Once the delicate nerve cells deteriorate, vision loss begins, but often this goes undiagnosed until significant vision loss has already occurred. Currently available treatments for glaucoma aim to lower the eye pressure through eye drops, laser treatment, or surgery, as vision once lost to glaucoma cannot be restored. None of the prevailing treatments effectively protect RGCs from harm. This gap in treatment highlights the urgent need for neuroprotective strategies that can preserve these critical nerve cells.
Scientists are now closer to identifying a biomarker that may allow doctors to detect the disease much earlier and develop new ways to protect the eye.
Researchers at the University of Missouri in the United States recently discovered that glaucoma patients have lower levels of two naturally occurring molecules, agmatine and thiamine, in their aqueous humor, compared with individuals without the disease. These small molecules, known as metabolites, may serve as early signs that can be detected through testing, offering hope for new glaucoma therapies.
Pre-clinical research by the team suggests that agmatine and thiamine may help protect RGCs and maintain visual function, offering neuroprotective potential. These molecules could eventually be developed into treatments, possibly in the form of eye drops or supplements, that slow or prevent vision loss from glaucoma. While more work needs to be done, the researchers are excited about the immense potential that their findings could trigger in future.
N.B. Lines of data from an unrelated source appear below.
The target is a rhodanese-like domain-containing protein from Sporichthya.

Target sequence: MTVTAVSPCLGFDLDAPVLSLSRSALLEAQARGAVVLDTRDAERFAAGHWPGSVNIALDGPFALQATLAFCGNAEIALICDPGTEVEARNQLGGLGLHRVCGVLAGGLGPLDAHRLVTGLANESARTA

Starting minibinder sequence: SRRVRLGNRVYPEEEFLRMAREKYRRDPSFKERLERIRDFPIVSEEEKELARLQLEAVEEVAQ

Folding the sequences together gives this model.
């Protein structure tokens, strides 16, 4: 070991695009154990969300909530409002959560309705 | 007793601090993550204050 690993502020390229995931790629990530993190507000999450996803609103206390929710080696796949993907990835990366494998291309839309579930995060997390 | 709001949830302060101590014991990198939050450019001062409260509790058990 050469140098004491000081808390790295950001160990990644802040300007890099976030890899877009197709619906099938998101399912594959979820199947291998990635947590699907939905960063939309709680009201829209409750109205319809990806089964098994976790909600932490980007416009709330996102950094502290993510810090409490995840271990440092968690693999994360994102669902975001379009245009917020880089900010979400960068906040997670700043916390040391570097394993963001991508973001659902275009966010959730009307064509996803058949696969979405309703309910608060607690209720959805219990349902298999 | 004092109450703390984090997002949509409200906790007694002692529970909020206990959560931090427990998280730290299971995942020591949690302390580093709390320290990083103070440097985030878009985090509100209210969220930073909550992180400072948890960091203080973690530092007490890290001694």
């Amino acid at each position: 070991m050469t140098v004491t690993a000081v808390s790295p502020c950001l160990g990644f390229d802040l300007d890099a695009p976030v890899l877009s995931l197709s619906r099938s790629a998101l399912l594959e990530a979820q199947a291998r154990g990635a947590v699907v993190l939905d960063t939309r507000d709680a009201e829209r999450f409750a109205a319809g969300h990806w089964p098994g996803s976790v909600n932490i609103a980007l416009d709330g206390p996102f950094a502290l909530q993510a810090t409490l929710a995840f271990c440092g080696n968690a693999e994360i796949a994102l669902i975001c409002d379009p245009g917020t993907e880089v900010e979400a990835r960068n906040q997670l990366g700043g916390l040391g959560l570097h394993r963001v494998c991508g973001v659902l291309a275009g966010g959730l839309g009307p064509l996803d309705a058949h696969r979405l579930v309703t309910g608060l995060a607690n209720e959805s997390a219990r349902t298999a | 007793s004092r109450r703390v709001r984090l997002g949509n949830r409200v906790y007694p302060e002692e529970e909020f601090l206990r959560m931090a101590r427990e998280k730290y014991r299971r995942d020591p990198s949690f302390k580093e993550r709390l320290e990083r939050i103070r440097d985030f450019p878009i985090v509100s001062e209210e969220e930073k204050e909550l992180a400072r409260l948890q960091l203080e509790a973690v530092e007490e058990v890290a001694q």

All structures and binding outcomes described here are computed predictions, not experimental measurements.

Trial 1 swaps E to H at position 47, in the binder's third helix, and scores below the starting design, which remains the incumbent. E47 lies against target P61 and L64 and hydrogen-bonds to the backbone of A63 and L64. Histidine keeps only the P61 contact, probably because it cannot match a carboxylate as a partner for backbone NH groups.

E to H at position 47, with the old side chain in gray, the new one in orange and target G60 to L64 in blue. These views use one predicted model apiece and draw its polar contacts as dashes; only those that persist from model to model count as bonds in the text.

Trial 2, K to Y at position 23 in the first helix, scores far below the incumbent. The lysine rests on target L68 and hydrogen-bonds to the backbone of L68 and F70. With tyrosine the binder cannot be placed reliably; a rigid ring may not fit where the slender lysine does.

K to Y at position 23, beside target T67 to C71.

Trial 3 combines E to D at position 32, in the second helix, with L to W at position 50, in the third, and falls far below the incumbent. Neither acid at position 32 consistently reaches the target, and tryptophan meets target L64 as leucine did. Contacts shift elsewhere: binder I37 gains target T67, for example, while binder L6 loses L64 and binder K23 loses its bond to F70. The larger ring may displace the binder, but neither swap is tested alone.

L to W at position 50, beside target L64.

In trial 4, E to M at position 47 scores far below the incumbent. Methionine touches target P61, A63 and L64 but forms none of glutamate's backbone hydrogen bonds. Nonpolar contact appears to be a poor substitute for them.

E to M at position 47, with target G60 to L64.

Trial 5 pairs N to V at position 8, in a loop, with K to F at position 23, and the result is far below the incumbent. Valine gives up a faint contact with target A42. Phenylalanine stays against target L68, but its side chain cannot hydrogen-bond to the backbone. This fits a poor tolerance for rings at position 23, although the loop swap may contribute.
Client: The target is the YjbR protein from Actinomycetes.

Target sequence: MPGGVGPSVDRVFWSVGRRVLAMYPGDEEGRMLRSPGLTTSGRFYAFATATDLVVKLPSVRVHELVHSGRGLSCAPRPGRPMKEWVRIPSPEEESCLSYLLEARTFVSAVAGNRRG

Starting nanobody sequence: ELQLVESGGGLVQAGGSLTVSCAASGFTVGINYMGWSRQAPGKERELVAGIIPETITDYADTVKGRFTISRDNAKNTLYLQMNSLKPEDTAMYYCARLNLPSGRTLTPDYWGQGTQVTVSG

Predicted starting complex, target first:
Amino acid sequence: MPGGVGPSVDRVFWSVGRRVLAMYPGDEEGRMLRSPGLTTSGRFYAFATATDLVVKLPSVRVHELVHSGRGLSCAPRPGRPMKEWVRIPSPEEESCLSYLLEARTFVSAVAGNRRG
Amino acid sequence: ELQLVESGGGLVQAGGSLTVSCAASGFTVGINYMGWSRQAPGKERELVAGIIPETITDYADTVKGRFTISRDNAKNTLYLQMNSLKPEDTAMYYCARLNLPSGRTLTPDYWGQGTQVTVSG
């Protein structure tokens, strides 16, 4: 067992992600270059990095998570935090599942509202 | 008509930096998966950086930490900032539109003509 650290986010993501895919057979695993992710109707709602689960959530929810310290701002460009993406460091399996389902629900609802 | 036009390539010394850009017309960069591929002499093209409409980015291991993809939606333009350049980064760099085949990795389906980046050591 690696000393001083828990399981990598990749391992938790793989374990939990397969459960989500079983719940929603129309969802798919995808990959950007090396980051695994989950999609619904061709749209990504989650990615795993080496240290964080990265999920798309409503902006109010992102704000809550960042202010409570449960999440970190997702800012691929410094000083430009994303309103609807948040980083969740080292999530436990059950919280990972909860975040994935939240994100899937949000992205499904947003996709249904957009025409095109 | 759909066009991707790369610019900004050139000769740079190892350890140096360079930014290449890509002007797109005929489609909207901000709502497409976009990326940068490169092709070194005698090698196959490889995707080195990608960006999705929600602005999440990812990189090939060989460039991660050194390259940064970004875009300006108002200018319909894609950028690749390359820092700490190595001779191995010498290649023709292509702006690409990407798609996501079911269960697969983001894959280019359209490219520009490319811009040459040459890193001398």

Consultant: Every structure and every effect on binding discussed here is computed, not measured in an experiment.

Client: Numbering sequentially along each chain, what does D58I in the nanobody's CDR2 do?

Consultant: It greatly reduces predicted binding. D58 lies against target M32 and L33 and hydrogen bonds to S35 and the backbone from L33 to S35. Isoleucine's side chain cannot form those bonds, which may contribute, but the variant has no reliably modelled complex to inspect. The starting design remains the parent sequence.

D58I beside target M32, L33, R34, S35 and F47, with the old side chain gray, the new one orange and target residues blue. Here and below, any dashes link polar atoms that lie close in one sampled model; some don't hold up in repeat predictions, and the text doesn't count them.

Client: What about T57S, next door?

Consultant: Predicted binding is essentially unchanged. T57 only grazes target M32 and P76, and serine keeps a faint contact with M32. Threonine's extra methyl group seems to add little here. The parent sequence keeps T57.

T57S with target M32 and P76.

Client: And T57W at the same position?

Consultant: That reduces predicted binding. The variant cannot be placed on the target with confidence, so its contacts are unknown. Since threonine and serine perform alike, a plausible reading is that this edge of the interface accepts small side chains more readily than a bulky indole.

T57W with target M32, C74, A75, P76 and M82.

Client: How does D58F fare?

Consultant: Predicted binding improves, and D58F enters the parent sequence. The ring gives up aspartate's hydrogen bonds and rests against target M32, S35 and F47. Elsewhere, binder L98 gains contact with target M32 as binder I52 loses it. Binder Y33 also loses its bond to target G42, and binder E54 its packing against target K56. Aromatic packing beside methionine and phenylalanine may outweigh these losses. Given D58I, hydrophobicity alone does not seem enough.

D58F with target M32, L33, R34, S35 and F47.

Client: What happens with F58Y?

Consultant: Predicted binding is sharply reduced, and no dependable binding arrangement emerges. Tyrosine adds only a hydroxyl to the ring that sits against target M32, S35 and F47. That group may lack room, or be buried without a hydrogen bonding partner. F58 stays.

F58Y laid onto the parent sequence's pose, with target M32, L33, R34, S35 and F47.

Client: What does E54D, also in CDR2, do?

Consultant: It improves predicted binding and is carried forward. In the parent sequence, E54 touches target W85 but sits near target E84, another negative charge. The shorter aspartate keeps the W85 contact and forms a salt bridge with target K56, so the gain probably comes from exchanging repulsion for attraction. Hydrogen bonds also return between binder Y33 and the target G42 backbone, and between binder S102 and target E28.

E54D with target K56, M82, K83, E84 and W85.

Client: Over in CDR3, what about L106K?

In an unrelated research but on the same topic of preventing the development of blindness from glaucoma, scientists have developed a novel approach that allows stem cells to be turned into retinal ganglion cells (RGCs) that are capable of migrating and surviving in the eye’s retina. This approach presents a promising new glaucoma treatment strategy as the loss of RGCs have been identified as the main cause that leads to the irreversible vision loss in glaucoma.
Earlier studies have looked at replacing RGCs through cell transplants, but this process is still in the research and development stage and fraught with limitations that highlight a need for a more precise manner of effectively repopulating these cells in the retina. Now, a multidisciplinary team led by researchers at the Schepens Eye Research Institute at Harvard Medical School in the US has identified a promising new strategy for glaucoma cell replacement therapy.
One limitation that prevents the success of current stem cell transplantation strategies in retina studies is that the majority of donor cells remain at the site of injection and do not migrate where they are most needed. To overcome this, researchers behind the new study changed the microenvironment in the eye in a way that enabled them to take stem cells from blood and turn them into RGCs cells that were capable of migrating and surviving into the eye’s retina.
The researchers created RGCs out of stem cells, then tested the ability of various signaling molecules known as chemokines to guide these new neurons to their correct positions within the retina. The research team utilized a ‘big data’ approach to examine hundreds of such molecules and receptors to eventually find 12 that were unique to RGCs. They found that ‘stromal derived factor 1’ was the best performing molecule for both migration and transplantation. The study, which was conducted on adult mouse retina, has implications that could one day be applied to the human retina.